DATASET CONTENT Block Start

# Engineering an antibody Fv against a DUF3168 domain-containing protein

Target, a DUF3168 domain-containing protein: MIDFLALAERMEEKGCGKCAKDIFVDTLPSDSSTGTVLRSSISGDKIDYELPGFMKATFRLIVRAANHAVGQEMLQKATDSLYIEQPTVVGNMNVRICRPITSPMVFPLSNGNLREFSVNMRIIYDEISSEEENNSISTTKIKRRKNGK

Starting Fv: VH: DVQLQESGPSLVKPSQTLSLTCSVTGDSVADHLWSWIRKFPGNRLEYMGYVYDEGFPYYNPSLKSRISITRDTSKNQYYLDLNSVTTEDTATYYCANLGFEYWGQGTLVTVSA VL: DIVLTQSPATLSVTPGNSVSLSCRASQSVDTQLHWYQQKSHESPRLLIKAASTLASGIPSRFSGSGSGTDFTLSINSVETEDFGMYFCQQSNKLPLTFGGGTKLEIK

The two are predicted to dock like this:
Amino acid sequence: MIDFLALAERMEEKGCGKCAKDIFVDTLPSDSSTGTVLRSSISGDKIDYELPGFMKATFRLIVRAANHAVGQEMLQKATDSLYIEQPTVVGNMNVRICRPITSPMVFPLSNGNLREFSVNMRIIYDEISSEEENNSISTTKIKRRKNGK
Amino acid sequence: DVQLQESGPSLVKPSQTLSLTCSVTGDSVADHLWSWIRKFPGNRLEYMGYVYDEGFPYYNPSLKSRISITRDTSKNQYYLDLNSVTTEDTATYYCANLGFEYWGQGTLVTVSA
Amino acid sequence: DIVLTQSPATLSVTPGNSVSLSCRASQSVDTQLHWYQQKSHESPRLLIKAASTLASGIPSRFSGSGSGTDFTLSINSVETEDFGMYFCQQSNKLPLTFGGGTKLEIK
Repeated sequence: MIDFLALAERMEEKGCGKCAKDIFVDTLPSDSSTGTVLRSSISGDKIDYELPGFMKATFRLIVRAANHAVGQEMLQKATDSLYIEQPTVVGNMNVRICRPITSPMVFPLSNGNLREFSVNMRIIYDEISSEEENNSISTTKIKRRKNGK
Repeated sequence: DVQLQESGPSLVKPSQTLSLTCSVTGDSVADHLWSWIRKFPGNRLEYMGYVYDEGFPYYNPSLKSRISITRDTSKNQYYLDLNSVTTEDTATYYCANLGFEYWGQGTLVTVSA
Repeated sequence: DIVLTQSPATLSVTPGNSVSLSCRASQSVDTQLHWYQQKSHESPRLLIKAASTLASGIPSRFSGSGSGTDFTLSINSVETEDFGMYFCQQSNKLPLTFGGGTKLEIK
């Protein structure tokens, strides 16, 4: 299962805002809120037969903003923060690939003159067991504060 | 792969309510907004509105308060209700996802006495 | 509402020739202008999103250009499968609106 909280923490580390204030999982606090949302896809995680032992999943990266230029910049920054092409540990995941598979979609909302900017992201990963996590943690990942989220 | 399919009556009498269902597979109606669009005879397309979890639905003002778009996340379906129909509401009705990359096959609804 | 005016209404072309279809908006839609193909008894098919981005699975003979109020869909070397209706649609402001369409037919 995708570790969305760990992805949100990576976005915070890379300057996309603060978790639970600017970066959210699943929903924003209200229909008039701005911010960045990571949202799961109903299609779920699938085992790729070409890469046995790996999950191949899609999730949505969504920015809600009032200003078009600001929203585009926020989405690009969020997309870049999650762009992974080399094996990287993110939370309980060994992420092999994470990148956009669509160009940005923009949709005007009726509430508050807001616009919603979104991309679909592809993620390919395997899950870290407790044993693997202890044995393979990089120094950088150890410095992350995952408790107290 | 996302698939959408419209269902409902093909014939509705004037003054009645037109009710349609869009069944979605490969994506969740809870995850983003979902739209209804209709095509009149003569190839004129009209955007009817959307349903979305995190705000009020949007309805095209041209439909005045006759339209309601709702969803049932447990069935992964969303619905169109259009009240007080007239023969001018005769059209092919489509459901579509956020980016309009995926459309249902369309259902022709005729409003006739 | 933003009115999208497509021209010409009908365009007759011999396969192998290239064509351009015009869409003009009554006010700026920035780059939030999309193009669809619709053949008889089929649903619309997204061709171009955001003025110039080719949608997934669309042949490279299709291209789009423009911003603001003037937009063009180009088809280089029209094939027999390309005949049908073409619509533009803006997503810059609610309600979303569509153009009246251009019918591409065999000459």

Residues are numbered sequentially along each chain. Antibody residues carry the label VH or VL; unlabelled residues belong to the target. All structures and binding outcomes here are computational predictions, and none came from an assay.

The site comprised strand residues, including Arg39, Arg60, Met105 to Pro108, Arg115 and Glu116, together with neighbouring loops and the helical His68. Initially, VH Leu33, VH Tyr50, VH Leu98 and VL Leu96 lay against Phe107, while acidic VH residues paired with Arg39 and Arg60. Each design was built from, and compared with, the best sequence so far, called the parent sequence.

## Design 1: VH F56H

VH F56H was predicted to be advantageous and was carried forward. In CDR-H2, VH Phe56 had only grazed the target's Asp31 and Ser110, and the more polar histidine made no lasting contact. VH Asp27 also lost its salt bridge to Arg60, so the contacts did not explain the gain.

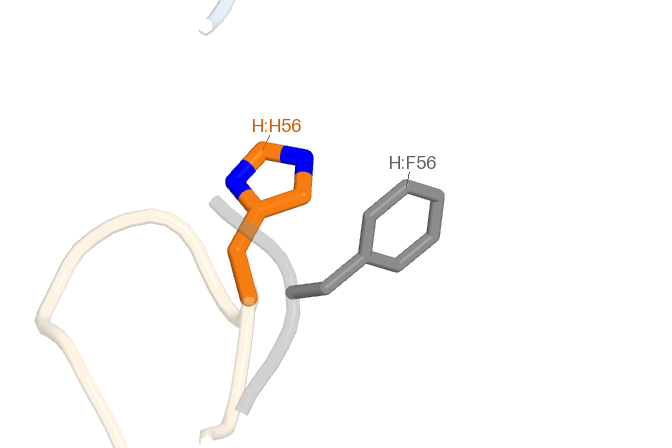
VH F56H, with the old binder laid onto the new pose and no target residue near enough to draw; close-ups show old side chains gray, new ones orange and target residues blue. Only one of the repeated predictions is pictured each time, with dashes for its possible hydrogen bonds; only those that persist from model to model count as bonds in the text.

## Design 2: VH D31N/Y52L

DATASET CONTENT Block End

-- WHAT THIS TASK INVOLVES --
Could you retype exactly the lines from the first one of the records through the line containing "The two are", both included, and nothing more?

-- RESPONSE TO THIS TASK --
# Engineering an antibody Fv against a DUF3168 domain-containing protein

Target, a DUF3168 domain-containing protein: MIDFLALAERMEEKGCGKCAKDIFVDTLPSDSSTGTVLRSSISGDKIDYELPGFMKATFRLIVRAANHAVGQEMLQKATDSLYIEQPTVVGNMNVRICRPITSPMVFPLSNGNLREFSVNMRIIYDEISSEEENNSISTTKIKRRKNGK

Starting Fv: VH: DVQLQESGPSLVKPSQTLSLTCSVTGDSVADHLWSWIRKFPGNRLEYMGYVYDEGFPYYNPSLKSRISITRDTSKNQYYLDLNSVTTEDTATYYCANLGFEYWGQGTLVTVSA VL: DIVLTQSPATLSVTPGNSVSLSCRASQSVDTQLHWYQQKSHESPRLLIKAASTLASGIPSRFSGSGSGTDFTLSINSVETEDFGMYFCQQSNKLPLTFGGGTKLEIK

The two are predicted to dock like this:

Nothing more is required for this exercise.